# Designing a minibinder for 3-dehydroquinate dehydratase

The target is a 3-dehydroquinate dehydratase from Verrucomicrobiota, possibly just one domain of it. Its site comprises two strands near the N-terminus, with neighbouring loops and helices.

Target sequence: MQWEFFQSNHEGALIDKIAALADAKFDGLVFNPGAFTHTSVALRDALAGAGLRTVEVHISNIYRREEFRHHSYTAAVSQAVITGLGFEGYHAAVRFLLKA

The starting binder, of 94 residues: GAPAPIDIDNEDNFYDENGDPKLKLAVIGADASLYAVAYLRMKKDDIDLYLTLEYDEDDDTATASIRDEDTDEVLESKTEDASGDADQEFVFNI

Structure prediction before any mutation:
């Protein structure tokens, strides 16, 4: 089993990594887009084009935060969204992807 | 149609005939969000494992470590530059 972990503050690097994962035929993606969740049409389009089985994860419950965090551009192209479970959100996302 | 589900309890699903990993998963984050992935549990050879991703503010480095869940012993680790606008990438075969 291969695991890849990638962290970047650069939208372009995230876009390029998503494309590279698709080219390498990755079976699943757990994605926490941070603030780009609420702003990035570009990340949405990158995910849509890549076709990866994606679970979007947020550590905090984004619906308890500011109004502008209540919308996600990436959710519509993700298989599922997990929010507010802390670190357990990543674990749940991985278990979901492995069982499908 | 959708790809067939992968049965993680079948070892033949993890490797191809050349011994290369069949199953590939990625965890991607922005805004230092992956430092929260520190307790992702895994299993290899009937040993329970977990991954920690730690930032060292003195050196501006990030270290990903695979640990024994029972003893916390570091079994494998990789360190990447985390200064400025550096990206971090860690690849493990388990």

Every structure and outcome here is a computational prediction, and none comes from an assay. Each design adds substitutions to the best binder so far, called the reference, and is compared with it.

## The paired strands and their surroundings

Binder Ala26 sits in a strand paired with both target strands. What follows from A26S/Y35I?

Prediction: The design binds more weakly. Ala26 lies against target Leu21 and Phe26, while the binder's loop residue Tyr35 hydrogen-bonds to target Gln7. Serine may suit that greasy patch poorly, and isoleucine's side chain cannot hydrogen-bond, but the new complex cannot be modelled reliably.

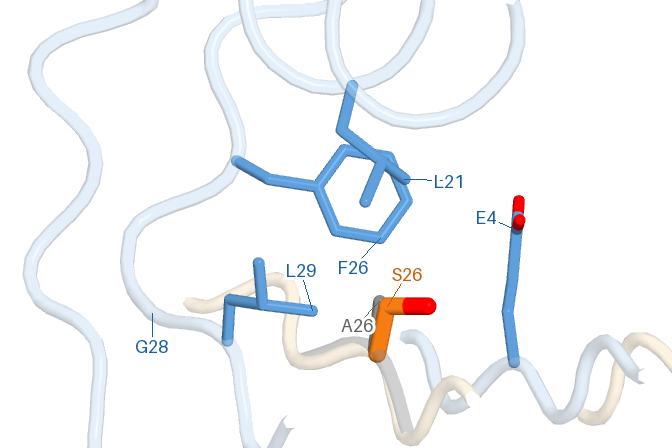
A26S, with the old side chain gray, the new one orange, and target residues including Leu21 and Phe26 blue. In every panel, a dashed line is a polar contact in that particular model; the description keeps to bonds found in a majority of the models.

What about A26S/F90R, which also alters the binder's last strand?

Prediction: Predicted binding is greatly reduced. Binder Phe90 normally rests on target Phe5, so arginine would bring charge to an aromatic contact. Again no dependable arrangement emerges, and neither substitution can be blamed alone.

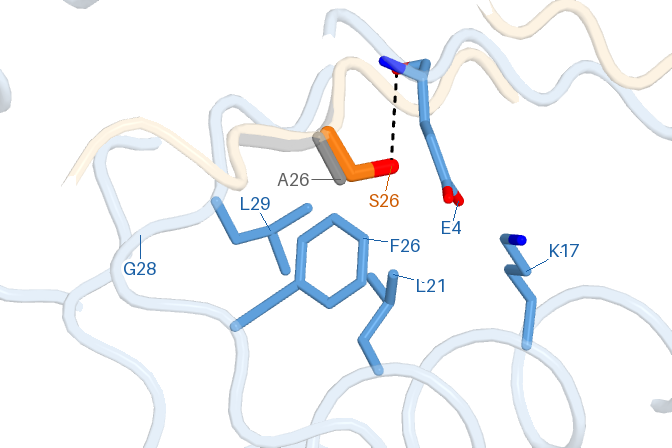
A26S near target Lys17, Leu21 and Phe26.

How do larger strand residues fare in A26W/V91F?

____

> _Exercise brief_:
Everything from the line with "Prediction: Predicted binding" through the last line above should be reproduced exactly, both ends included; pictures must be omitted.

> _Task result_:
Prediction: Predicted binding is greatly reduced. Binder Phe90 normally rests on target Phe5, so arginine would bring charge to an aromatic contact. Again no dependable arrangement emerges, and neither substitution can be blamed alone.

A26S near target Lys17, Leu21 and Phe26.

How do larger strand residues fare in A26W/V91F?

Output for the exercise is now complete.